Friday, August 6, 2010

Advice to the 16 year old me

I’ve seen some other blogs similar to this and it started me thinking. So here is what I would say to the16 year old me, back in the year.....never mind....shut up! Don’t judge me!!!

>Buy stock in Yahoo! As soon as you can and as much as you can, and don’t sell ’til sometime after the millennium.

>Go to Purdue, get a degree in Computer Science, invent something that has to do with streaming media, sell it to Microsoft and buy an NBA team (Damn you Mark Cuban, you idea snatching bastard!!!)

>Don’t buy a Subaru. Or any car with a boxer engine. They have 2 timing belts, and when one goes bad, it all goes bad. Very bad.

>Go someplace nicer than Olive Garden for prom! Dumb ass!

>Be an asshole. Walk around with a smug, absent look on your grill at all times. Nice guys don’t finish last, they finish ALONE!

>DO NOT, under any circumstances whatsoever, move to Eugene Oregon. Nothing but bad luck awaits you there. For every ounce of happiness you might feel, you’ll have 10 tons of bad luck. Trust me.

>Boxers or boxer-briefs. Those are your choices. AND NO DAMN LEOPARD PRINT!

>Skip school at least once a semester your Junior year. You’ll thank me. Seriously.

>Listen to your father. Believe it or not, he’s right and you’re an IDIOT!

>From this point forward, do not ever consider buying a gaming console. You just simply do not have the temperament for it. Your guys won’t tackle. And try and relax a bit, that temper isn’t productive!

>Never stop playing guitar and never stop wanting to be a rock God.

>Don’t lose touch with Lan. He’s one of the true good guys and you’ll sorely miss his friendship if you do.

>There is nothing, I reiterate NOTHING, redeeming about a mullet. High and tight, jerk wad, high and tight!

>You’re not going to go blind, but seriously, take it easy on Nixon! We’re not playing "Whack-a-Mole" here! It’s like you’re angry at it!

>Accept that there are people in this world that will always skate through life unscathed. And accept that you will always be the exact and polar opposite of that on the Bell Curve. You’ll be a stronger person for the trials and tribulations. But if you follow my’ll own them all!! HAHAHAHAHA!!!!

>For the love of all that is good and holy, please stop wearing tank tops! You’re like, what? 145 lbs soaking wet? Hit the weight room for about a year and a half and then talk to me.
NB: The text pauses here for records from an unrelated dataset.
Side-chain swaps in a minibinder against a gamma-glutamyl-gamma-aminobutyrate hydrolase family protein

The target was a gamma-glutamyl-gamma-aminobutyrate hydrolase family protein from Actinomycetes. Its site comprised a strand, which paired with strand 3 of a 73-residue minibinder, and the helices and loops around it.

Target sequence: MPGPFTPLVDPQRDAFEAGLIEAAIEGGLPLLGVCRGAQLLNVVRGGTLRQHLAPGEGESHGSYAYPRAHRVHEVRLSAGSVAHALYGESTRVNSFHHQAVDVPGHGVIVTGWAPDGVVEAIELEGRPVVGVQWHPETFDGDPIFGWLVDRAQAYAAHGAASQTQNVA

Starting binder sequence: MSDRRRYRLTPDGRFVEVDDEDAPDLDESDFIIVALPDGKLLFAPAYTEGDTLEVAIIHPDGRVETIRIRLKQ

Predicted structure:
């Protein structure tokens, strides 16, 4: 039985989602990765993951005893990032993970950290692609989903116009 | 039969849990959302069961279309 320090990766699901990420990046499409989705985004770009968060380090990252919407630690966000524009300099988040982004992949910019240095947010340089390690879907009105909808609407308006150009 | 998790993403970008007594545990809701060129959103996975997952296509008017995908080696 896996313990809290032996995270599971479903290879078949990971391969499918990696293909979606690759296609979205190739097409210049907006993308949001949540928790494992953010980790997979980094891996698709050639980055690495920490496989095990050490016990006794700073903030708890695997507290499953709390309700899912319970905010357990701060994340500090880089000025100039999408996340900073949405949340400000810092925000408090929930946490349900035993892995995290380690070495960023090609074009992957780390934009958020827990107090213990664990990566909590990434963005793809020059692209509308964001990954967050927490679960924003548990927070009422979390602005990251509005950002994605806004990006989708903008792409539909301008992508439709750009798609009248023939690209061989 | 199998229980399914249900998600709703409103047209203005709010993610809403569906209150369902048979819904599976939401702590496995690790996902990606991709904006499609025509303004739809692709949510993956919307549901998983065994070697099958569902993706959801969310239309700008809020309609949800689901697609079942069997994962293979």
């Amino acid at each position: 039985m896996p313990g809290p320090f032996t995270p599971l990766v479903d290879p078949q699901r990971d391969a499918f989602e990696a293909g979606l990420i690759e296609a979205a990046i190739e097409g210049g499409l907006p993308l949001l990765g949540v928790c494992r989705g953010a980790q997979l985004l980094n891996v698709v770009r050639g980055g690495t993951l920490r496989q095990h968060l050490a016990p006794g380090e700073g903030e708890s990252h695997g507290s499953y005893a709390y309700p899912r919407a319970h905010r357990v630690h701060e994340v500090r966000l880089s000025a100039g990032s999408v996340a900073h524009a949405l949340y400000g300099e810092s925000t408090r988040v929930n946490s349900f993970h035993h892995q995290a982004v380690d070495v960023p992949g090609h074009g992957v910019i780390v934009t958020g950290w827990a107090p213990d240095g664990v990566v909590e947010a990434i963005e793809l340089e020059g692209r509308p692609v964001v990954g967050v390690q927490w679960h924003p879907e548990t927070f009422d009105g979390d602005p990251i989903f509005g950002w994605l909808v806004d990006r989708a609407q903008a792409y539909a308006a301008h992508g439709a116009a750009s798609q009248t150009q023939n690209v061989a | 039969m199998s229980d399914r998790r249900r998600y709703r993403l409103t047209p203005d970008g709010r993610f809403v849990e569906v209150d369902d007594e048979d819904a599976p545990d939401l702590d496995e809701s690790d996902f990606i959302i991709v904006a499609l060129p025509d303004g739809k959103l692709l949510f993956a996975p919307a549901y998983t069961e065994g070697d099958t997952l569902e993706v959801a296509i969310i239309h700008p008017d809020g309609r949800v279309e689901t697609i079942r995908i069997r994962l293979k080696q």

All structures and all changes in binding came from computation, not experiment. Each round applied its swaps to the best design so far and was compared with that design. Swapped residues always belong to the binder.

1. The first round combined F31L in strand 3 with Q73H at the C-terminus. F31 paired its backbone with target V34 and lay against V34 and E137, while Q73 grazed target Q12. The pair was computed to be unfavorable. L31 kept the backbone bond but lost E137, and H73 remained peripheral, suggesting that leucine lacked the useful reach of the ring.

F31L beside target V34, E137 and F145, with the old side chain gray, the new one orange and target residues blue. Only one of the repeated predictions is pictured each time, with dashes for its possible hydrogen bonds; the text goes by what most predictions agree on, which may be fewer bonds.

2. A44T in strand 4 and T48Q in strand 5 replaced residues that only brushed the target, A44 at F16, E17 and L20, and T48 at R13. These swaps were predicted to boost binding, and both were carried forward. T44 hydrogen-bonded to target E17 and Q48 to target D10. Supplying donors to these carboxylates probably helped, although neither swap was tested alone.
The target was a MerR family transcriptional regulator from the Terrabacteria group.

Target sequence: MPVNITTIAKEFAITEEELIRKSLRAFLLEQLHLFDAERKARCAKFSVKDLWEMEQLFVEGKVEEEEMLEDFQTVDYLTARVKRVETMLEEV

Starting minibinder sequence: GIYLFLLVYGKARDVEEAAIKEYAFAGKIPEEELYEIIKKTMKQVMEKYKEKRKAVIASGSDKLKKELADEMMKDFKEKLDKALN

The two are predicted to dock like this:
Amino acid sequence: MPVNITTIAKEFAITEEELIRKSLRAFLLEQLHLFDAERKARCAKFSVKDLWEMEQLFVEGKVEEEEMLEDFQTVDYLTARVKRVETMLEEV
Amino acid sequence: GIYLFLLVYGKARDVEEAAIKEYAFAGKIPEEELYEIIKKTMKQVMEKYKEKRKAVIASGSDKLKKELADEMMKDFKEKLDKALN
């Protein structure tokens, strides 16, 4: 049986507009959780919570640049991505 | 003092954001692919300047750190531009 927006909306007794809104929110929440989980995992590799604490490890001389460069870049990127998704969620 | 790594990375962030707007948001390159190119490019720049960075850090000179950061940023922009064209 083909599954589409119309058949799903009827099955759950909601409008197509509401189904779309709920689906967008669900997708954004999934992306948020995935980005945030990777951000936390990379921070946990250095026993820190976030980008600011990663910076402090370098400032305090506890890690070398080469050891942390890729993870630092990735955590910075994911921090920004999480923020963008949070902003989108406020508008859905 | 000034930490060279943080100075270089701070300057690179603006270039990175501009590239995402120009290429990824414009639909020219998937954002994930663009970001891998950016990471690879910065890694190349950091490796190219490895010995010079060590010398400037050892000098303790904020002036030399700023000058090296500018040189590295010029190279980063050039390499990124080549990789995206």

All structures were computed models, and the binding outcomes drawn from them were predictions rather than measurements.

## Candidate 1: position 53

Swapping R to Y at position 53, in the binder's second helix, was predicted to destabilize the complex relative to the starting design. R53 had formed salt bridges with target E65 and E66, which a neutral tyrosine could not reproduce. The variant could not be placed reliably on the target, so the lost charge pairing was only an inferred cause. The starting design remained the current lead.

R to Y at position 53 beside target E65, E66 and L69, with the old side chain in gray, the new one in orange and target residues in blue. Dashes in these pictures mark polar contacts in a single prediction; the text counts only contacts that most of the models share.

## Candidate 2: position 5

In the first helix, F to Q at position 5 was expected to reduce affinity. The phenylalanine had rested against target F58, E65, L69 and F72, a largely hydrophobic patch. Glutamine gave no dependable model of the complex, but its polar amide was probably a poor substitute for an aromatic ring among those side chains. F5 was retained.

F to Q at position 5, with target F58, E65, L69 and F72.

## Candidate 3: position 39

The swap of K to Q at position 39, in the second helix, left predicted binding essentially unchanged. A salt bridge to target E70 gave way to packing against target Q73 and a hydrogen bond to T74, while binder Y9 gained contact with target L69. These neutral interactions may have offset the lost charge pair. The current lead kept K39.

>When you get to Purdue...Trish and Rachael....nope, you got that one right....

>Way to go with that scooter, JAFO! That’s the express train to "Girfriendville", you friggin’ tool!! Get a car!!!

>Get out of your own head for a while and loosen the F*ck up!!

>If anyone offers you the opportunity to sell books door-to-door, do not under any circumstances (even if there is a gun to your head and a mouse trap to your junk) even consider that offer for one friggin’ second!

>If you follow all of the above advice and still manage to meet Kelly, don’t be a dick. She deserves the best you have; the best you are. She’s good people. She’s one of the few exceptions to the "be an asshole" advice.

I don’t know what else I can say to prepare you for the ebbs and flows that await you. Theoretically speaking, if you follow this advice, the me that is now will cease to exist and the "you" that develops into the older you will replace me. And maybe communism will prevail I don’t have a lot of control over that.

Best of luck, kid. If my experience is in any way’ll need it. And then some.